Ela estava ali, no quarto de vestir que cheirava a cigarro e amargura, olhando sua imagem nua refletida no espelho. Uma alma boa a diria que precisava de umas férias, uma viagem pra descansar, conhecer coisas novas e, quem sabe, pessoas novas. Mas não havia ninguém que lhe pudesse dizer qualquer coisa. Era ela e o cigarro, um cinzeiro, o espelho a sua frente, o relógio acima deste e centenas de pares de roupas a sua volta. 

Olhava para aquelas roupas,precisava de algo para vestir. O relógio já batia 17 horas e a missa dominical começava às 19. Há 20 anos ela comparecia assiduamente a todas as celebrações; nunca, em hipótese alguma, faltara. Porém, nenhuma daquelas roupas lhe pareciam dignas de serem usadas, não que fossem de má qualidade, pelo contrário, eram belíssimas; porém, cada uma trazia a fragrância de um ex-alguém-que-já-lhe-fizera-feliz-mas-resolveu-que-deveria-partir. 

Atormentada com aquele dilema, decidiu ligar o rádio. Talvez, alguma melodia lhe trouxesse um pouco da felicidade que um dia vivera. No rádio tocava Benito di Paula,

Minha dor vai passando esquecida 
Vou vivendo essa vida do jeito que ela me levar 
Vamos falar de mulher, da morena e dinheiro 
Do batuque do surdo e até do pandeiro 
Mas não fale da vida, que você não sabe o que eu já passei

O tic-tac do relógio soava ao fundo daquela música, e ela pode perceber naquilo a sua metáfora existencial: o tic-tac na existência de uma grande melodia, que não seria percebido, a não ser que se discriminasse um pouco de atenção para sua insignificância. 

Mas o tempo passava e ela continuava ali, nua, as roupas a sua volta, o cigarro já apagado no cinzeiro, o espelho que mostrava, através das marcas físicas, tudo aquilo que já havia sofrido emocionalmente. 

Resolveu pegar um vestido azul marinho. Não, foi usando ele que o último homem da sua vida a deixara para viajar o mundo com uma dinamarquesa que ela mesma havia hospedado em sua casa. 

Viu então uma blusa de um rosa quase branco, de estampa florida e delicada. Lembrou-se que foi usando aquela blusa, no consultório de seu médico, que recebera a notícia que sofrera um aborto espontâneo na oitava semana de gestação daquele que seria seu único filho.

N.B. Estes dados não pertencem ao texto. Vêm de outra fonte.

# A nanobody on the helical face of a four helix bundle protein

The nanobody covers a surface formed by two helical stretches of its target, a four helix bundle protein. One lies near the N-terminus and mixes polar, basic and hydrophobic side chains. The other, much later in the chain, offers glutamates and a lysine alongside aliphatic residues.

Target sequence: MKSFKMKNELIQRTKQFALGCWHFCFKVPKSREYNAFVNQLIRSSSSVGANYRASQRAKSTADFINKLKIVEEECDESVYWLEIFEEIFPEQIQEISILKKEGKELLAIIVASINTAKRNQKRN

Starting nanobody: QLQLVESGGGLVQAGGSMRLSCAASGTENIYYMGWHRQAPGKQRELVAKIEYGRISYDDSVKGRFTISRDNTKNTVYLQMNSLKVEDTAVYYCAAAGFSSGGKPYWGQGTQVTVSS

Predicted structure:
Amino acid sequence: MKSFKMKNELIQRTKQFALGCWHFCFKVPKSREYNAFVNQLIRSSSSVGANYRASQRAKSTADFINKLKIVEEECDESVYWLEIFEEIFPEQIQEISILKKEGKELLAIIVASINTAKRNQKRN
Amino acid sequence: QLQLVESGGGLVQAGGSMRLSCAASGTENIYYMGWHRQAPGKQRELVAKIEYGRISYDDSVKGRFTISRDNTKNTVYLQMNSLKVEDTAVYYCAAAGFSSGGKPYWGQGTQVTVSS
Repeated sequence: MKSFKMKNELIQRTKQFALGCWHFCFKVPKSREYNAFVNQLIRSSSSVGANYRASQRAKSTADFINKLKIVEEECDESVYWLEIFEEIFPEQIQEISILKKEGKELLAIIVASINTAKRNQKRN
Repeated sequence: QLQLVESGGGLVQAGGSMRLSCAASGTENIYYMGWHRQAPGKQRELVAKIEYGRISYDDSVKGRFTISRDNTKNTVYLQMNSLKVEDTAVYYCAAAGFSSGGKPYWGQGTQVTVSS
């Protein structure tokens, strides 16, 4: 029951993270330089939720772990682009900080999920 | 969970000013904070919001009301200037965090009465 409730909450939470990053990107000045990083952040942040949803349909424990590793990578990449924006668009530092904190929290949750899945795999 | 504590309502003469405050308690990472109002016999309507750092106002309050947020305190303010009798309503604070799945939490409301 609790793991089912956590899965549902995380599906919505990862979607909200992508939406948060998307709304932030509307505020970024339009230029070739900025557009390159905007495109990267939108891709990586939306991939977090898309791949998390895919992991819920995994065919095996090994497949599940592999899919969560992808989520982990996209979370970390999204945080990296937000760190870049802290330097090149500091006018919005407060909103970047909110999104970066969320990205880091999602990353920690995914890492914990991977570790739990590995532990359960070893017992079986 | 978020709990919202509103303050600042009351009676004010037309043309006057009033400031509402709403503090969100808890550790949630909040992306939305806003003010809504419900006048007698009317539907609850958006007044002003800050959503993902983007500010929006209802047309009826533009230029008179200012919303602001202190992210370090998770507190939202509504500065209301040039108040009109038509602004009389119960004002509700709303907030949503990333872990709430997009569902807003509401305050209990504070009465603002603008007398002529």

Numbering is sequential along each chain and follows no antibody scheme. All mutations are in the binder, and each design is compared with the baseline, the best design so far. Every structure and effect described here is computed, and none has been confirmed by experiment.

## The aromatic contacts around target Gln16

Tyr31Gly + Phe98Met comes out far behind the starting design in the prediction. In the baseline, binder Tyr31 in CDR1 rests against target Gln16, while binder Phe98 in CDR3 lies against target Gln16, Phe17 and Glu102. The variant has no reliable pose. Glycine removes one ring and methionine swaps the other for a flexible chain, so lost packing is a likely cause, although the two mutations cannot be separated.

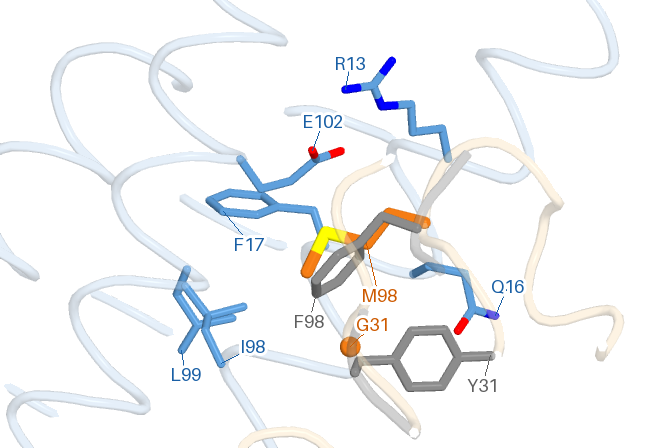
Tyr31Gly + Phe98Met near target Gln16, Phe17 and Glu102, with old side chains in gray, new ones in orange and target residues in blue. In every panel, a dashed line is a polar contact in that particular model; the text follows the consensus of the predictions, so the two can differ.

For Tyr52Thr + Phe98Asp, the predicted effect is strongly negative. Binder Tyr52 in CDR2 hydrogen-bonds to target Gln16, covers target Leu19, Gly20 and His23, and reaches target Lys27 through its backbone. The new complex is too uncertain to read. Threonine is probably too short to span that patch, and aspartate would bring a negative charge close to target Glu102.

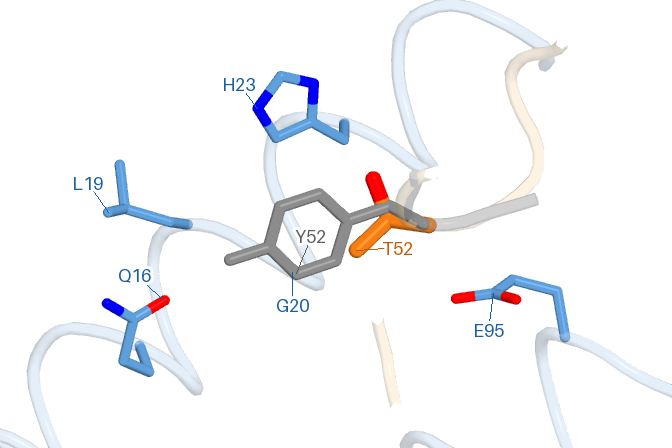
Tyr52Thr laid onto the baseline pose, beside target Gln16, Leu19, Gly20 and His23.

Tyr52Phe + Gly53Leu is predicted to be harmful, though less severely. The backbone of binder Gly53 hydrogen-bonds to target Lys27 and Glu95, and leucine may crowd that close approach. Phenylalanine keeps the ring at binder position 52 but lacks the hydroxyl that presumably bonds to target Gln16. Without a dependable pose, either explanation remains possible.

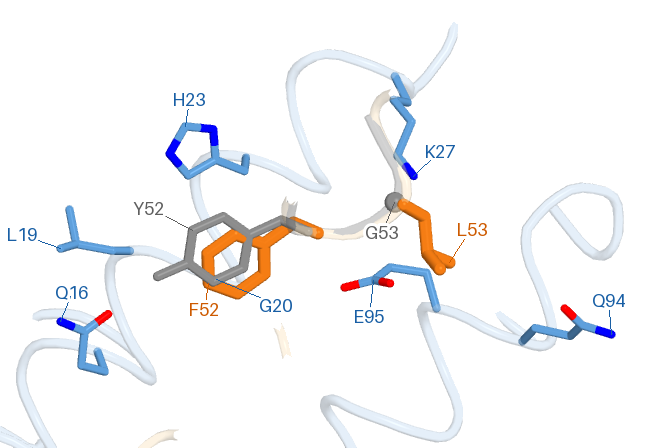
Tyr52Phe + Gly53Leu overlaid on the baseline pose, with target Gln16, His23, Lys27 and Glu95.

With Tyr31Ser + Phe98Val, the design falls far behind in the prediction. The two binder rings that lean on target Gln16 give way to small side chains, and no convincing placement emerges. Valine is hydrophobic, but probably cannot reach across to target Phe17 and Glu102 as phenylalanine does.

Pensou que poderia ir vestida de uma maneira mais formal, com seu blazer cinza, como ia para seu emprego. Aliás, emprego do qual pedira demissão por não suportar mais o assédio do seu chefe, na sua insistência em levá-la para cama diversas vezes.

O relógio já mostrava quase 18 horas. Ela então saiu do quarto de vestir, passando pela sua suíte que tinha um forte cheiro de incenso, que se confundia com o cheiro do cigarro que sempre a acompanhava. Desceu as escadas, passou pela porta da cozinha, que estava devidamente organizada; diferente da sala, onde papéis do livro de autoajuda que estava escrevendo espalhavam-se pelo chão.

Chegara a porta da casa. Lembrou que estava nua. Pegou as chaves da casa, abriu a porta e saiu.

No quarto de vestir, o rádio tocava:

No caminho da rua sambei meia hora em cada esquina
 Entrei em boteco, fiz doze amigos do peito e da pinga 
Eu bebi, ri, subi em cima da mesa dizendo "seu moço 
Traz mais uma gelada que a nega aqui hoje teve alforria!"